The Sixth Symphony met with a lukewarm reception, though it was appreciated by some. In a 1941 essay, American composer Aaron Copland wrote, “It is music that is full of human frailties ... so ‘Mahler-like’ in every detail. His symphonies are suffused with personality – he has his own way of doing and saying everything.... Two facets of his musicianship were years in advance of their time. One is the curiously contrapuntal fabric of the musical texture; the other more obvious, his strikingly original instrumentation. It was because Mahler worked primarily with a maze of separate strands independent of all chordal underpinning that his instrumentation possesses that sharply etched and clarified sonority that may be heard again and again in the music of later composers.... The use of the orchestra as a many-voiced body in this particular way was typical of the age of Bach and Handel.

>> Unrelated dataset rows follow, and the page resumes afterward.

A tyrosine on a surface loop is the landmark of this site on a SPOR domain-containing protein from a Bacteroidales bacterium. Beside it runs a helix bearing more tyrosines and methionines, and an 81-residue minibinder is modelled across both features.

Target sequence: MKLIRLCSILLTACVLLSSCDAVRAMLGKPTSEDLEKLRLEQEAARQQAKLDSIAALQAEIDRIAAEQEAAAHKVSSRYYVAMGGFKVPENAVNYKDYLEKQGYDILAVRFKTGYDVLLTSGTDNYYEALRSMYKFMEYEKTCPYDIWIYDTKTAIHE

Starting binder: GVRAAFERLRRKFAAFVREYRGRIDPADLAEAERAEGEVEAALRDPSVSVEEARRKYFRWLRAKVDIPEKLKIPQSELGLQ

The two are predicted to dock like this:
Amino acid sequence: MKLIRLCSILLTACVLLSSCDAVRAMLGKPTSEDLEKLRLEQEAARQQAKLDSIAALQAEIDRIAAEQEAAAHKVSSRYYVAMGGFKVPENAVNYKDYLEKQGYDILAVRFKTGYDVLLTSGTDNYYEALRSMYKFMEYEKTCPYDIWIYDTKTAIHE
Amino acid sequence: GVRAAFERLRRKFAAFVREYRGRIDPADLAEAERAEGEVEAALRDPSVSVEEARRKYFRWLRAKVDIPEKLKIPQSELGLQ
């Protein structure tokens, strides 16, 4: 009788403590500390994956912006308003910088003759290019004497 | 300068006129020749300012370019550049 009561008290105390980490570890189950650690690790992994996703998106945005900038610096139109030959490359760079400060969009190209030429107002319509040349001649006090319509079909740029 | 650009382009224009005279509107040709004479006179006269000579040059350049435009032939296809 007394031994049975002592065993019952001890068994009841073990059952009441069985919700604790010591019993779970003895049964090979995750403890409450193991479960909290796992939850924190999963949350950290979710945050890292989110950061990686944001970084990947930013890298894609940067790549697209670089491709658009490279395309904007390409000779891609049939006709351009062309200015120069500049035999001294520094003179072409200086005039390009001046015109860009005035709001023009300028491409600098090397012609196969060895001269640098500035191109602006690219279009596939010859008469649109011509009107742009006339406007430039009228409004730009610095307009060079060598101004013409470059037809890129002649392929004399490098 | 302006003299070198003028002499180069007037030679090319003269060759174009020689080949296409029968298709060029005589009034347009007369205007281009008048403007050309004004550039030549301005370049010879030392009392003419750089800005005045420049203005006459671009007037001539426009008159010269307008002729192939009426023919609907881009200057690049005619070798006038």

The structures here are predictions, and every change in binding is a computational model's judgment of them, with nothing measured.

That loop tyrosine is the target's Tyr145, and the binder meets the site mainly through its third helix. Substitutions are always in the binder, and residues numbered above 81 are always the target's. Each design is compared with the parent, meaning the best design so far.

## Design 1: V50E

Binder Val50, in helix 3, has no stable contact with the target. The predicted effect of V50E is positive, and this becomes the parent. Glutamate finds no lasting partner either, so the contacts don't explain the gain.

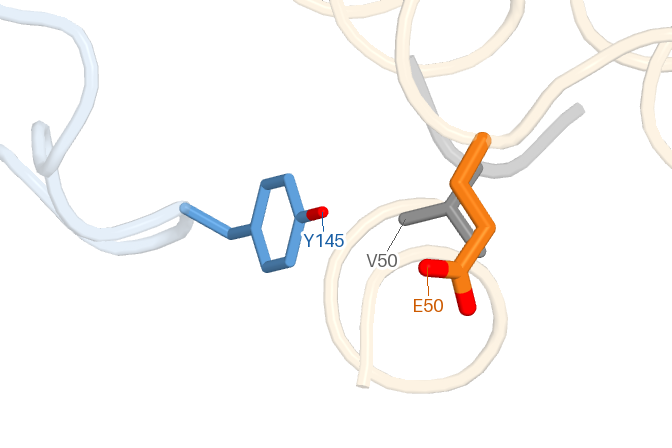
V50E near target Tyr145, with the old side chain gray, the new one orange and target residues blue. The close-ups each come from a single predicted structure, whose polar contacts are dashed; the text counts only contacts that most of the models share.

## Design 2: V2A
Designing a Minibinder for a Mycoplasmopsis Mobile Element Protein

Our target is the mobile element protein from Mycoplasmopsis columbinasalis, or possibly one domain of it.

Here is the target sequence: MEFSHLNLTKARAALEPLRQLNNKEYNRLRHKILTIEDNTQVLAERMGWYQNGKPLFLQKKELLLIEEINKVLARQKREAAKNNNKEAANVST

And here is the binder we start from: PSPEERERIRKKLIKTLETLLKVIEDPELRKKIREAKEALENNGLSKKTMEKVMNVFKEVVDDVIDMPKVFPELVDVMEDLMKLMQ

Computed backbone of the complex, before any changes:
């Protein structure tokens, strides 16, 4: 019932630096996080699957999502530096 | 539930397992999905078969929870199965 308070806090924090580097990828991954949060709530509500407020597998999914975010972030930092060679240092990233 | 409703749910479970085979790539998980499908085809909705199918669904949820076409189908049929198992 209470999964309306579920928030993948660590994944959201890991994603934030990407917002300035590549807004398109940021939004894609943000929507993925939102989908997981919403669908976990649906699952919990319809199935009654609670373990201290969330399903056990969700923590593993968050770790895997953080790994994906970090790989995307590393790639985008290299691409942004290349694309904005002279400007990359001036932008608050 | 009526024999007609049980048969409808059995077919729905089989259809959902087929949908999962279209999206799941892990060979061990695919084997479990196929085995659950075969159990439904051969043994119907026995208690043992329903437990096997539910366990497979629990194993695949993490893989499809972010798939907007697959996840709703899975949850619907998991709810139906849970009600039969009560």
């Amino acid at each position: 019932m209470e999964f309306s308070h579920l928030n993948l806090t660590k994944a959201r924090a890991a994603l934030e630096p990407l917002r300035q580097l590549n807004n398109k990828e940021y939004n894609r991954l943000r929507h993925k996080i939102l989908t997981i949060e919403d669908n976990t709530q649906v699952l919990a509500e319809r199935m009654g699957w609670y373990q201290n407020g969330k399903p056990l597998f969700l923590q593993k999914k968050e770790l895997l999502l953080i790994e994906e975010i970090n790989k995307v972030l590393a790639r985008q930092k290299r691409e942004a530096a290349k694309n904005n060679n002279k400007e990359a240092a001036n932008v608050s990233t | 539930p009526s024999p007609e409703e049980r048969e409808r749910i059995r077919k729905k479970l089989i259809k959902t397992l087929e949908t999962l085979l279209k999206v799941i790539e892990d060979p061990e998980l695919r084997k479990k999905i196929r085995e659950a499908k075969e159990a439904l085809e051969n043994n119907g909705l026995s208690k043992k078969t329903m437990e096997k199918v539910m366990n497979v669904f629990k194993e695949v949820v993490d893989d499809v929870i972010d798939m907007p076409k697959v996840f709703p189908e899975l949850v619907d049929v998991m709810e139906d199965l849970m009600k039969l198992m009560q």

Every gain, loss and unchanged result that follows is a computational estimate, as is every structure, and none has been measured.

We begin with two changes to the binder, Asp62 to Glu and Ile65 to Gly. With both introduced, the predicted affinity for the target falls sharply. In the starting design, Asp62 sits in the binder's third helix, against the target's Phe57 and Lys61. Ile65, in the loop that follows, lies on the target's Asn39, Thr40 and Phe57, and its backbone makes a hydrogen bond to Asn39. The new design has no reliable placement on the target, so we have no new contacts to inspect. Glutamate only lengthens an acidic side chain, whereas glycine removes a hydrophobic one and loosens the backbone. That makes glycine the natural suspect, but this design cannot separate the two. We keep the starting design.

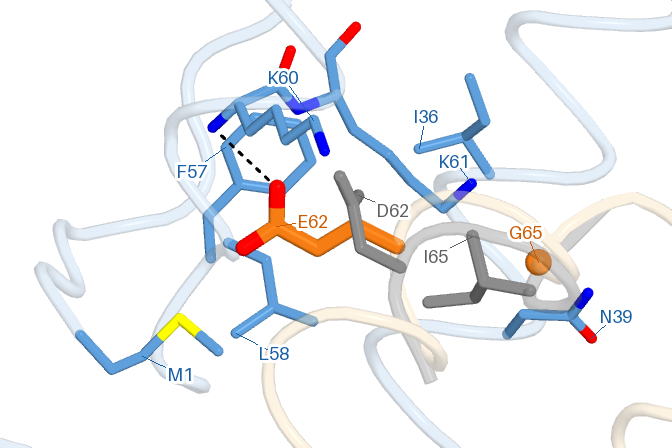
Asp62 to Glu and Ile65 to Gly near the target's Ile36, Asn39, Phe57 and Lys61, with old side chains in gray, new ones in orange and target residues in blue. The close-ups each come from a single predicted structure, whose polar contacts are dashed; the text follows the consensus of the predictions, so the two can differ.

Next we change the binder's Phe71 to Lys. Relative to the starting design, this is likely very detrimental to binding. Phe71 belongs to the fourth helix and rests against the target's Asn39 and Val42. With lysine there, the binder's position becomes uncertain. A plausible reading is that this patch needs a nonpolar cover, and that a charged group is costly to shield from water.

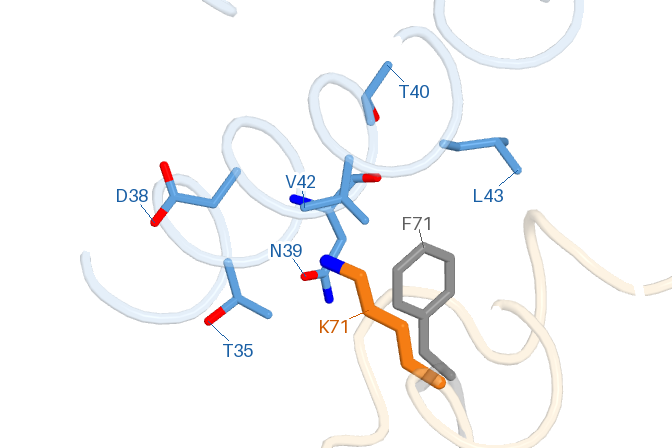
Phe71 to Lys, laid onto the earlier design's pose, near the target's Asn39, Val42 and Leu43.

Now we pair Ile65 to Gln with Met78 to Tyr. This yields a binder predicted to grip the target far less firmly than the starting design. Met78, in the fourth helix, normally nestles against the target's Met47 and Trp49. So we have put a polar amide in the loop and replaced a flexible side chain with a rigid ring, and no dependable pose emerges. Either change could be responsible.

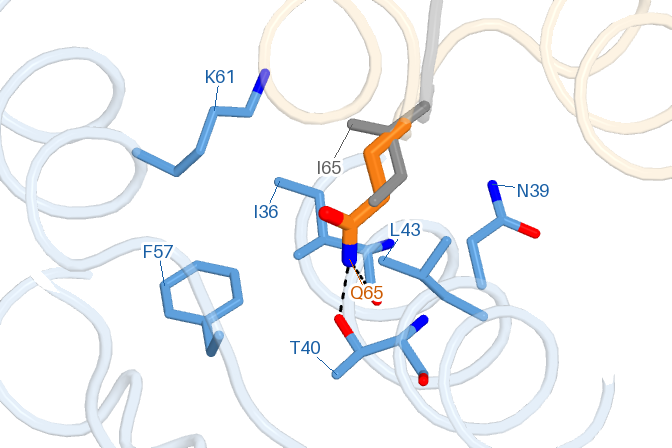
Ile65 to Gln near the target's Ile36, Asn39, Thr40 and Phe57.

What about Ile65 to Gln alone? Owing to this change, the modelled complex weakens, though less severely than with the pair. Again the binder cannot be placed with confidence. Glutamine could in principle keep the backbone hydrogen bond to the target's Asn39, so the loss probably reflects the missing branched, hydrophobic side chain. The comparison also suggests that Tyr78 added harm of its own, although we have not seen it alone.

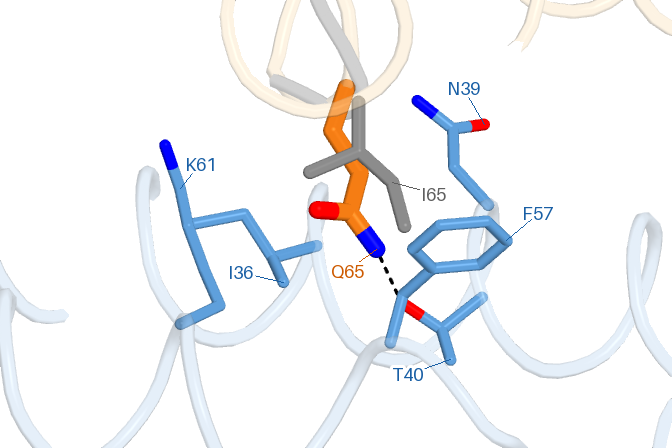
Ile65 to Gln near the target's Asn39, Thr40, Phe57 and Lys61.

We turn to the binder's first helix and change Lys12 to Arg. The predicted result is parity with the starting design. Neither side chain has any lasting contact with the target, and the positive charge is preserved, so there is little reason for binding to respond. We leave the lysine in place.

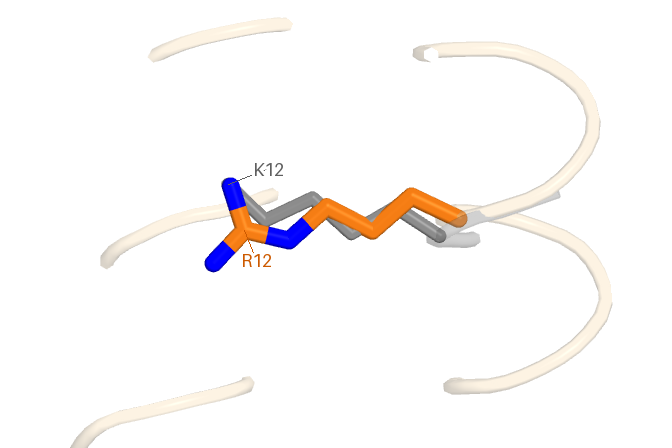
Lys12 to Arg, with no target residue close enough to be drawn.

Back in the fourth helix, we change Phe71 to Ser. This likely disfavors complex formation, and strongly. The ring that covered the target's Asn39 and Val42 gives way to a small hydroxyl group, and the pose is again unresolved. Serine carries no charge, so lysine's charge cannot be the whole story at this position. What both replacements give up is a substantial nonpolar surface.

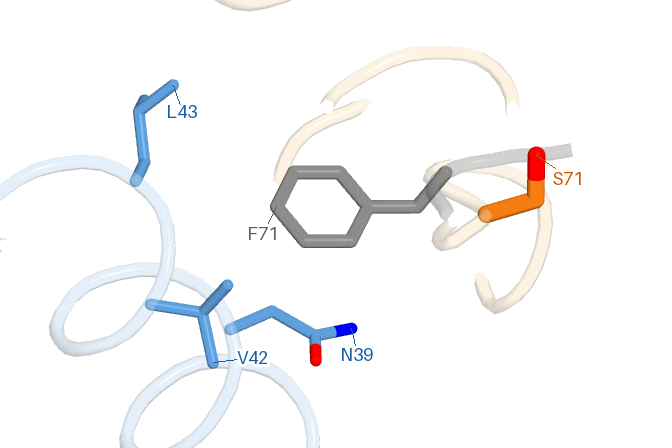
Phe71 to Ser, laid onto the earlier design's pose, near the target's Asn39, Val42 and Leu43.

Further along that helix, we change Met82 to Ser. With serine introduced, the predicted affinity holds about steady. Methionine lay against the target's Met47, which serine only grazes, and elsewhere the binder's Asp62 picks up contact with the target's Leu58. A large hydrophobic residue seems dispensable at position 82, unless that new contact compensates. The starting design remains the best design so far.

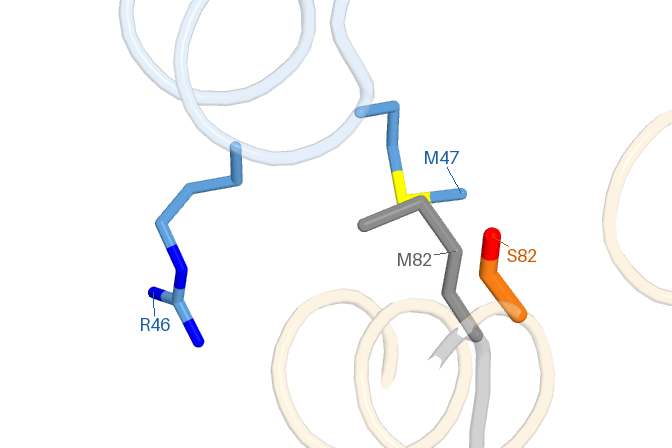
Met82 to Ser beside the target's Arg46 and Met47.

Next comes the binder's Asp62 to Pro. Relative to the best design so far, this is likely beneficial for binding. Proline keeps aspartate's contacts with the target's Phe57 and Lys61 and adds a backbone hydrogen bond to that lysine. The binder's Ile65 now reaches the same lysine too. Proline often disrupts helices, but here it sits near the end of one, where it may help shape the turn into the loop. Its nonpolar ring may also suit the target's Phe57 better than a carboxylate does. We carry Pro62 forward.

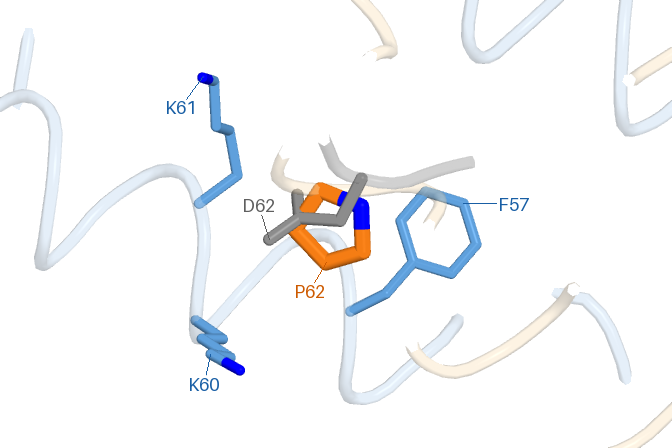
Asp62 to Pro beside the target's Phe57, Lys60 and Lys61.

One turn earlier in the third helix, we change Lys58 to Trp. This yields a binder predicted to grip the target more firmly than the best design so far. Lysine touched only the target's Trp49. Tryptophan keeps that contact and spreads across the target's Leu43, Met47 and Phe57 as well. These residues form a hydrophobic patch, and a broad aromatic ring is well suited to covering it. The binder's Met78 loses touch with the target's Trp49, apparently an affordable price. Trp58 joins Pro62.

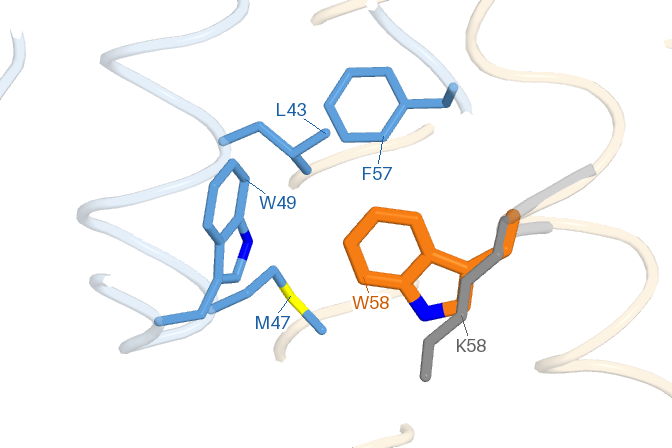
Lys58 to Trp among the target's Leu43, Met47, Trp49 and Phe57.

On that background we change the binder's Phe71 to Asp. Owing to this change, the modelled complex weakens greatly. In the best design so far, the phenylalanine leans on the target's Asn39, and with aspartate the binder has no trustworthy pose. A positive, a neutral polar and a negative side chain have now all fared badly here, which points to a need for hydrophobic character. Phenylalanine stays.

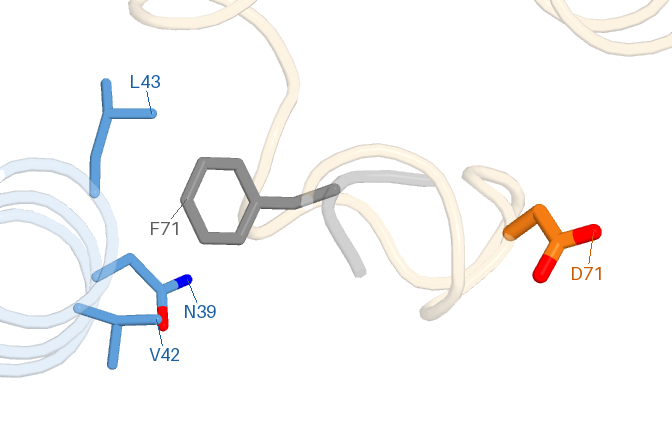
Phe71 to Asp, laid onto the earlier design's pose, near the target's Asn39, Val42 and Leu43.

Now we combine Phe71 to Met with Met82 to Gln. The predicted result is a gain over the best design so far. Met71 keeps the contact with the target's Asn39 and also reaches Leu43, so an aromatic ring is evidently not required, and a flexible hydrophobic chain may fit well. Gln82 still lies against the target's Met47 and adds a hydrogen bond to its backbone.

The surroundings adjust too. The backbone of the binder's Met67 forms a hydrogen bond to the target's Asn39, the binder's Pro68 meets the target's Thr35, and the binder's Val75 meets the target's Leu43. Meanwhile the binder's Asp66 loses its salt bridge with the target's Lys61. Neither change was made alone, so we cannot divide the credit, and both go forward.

Thus, as far as orchestral practice is concerned, Mahler bridges the gap between the composers of the early 18th century and the Neoclassicists of our own time.”
Mahler’s Sixth Symphony is scored for four flutes and piccolo, four oboes and English horn, three clarinets and E-flat clarinet and bass clarinet, four bassoons and contrabassoon, eight horns, six trumpets, three trombones and bass trombone, tuba, timpani, percussion including on-and-offstage cowbells, offstage pitched bells, Mahler box and hammer, two harps, celesta, and strings.